岩石静态与动态断裂韧性的宏细观试验

Macro-micro experimental study of rock static and dynamic fracture toughness

基于直切槽半圆盘弯曲(notched semi-circle bend,NSCB)试件及断裂韧性测试方法,分别对北京房山花岗岩样品实施了静态和动态断裂韧性试验,获得了其静态与动态断裂韧度的定量关系,发现在文中采用的中高应变率条件下,动态断裂韧度值为静态断裂韧度值的1.3~2.6倍。采用不同表面形貌刻画技术(SEM、激光共聚焦显微镜、高速摄像机等)对破坏岩样的表面形貌进行观测与表征,获得了岩石表面的三维重构及其粗糙度,其静态和动态断裂都是呈I型裂纹拉伸破坏模式,动态与静态裂纹扩展差异的原因在于应力波在岩样内部界面处的来回反射,诱导微裂纹的萌生、汇合与贯通;裂纹传播过程均经历了加速阶段和减速阶段,裂纹传播速度与其表面三维形貌重构的相对高度变化趋势一致,同样与表面粗糙度变化规律相吻合。岩石静态与动态行为的本质区别是:材料在动态加载时所表现出来的率效应(惯性效应),与材料自身由物理、几何引起的结构效应,此两类效应存在相互抵消、此消彼长的本质属性。

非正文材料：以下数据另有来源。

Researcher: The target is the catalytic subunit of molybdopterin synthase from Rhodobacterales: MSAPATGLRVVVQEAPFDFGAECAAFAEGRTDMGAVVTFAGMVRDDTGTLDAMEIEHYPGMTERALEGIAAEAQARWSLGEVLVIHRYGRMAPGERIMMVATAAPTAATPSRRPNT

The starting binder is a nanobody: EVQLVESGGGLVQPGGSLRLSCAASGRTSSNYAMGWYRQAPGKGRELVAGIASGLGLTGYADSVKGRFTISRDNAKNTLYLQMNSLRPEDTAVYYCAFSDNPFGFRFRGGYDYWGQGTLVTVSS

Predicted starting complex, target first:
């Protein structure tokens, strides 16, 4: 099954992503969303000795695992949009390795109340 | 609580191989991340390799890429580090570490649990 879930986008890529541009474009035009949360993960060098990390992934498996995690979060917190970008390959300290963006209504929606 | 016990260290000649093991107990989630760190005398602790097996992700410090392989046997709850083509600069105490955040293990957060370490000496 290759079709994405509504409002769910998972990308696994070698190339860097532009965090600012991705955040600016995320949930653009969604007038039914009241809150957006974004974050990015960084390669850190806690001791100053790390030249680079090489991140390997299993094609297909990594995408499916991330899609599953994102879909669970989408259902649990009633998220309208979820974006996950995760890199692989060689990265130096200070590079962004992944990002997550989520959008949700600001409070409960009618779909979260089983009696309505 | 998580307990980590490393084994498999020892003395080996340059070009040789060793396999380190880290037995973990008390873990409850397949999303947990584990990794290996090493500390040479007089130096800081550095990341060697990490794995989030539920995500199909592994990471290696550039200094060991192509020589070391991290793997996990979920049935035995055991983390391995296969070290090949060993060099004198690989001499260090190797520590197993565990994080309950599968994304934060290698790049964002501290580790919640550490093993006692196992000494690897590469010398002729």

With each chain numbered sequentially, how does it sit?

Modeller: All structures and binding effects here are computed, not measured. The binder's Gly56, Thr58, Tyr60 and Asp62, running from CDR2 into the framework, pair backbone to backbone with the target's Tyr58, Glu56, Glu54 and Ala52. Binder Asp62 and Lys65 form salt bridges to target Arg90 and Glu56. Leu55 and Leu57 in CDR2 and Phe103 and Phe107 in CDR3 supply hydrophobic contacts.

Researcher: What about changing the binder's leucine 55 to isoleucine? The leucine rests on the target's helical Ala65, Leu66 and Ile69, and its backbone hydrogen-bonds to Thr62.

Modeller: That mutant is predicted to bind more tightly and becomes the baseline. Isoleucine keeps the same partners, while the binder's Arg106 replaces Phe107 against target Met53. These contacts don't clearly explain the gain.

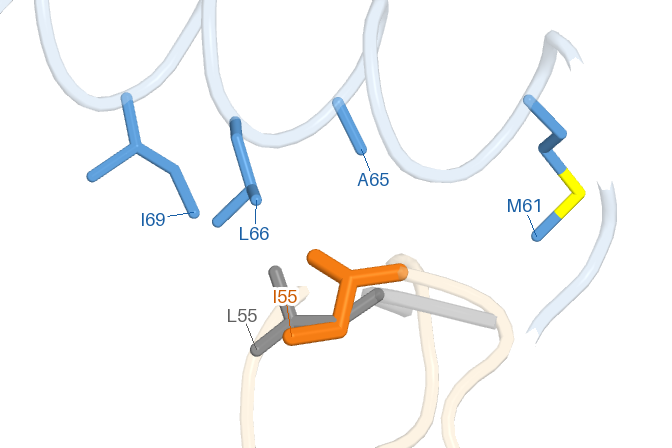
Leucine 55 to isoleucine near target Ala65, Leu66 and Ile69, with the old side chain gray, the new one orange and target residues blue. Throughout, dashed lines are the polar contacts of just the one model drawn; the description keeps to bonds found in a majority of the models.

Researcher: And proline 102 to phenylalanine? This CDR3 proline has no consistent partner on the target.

The notched semi-circle bend(NSCB) specimen and fracture toughness test method was used to measure the static and dynamic fracture toughness of Beijing Fangshan granite samples. The results showed the dynamic fracture toughness is generally 1.3~2.6 times the static fracture toughness for medium and high strain rates. The surface morphologies of the damaged rock samples were then characterized using SEM and a laser confocal microscope for three-dimensional reconstructions of the fractures and surface roughnesses. The static and dynamic fracture modes were both mode I crack tensile failures. The difference between the dynamic and static crack growth was that the stress wave in the dynamic tests reflected back and forth at the internal interface of rock sample which induced micro-cracks and accelerated the convergence and penetration of existing and new cracks. The crack propagation had acceleration and deceleration stages with the changes in the rock crack propagation speed consistent with the relative height of the reconstructed three-dimensional rock surface morphology, which also corresponded to the rock surface roughness variations. The key difference between the static and dynamic behavior is that the rate effect(inertia effect) during dynamic loading tends to counteract the structural effects of the physical and geometric properties of the rock material itself.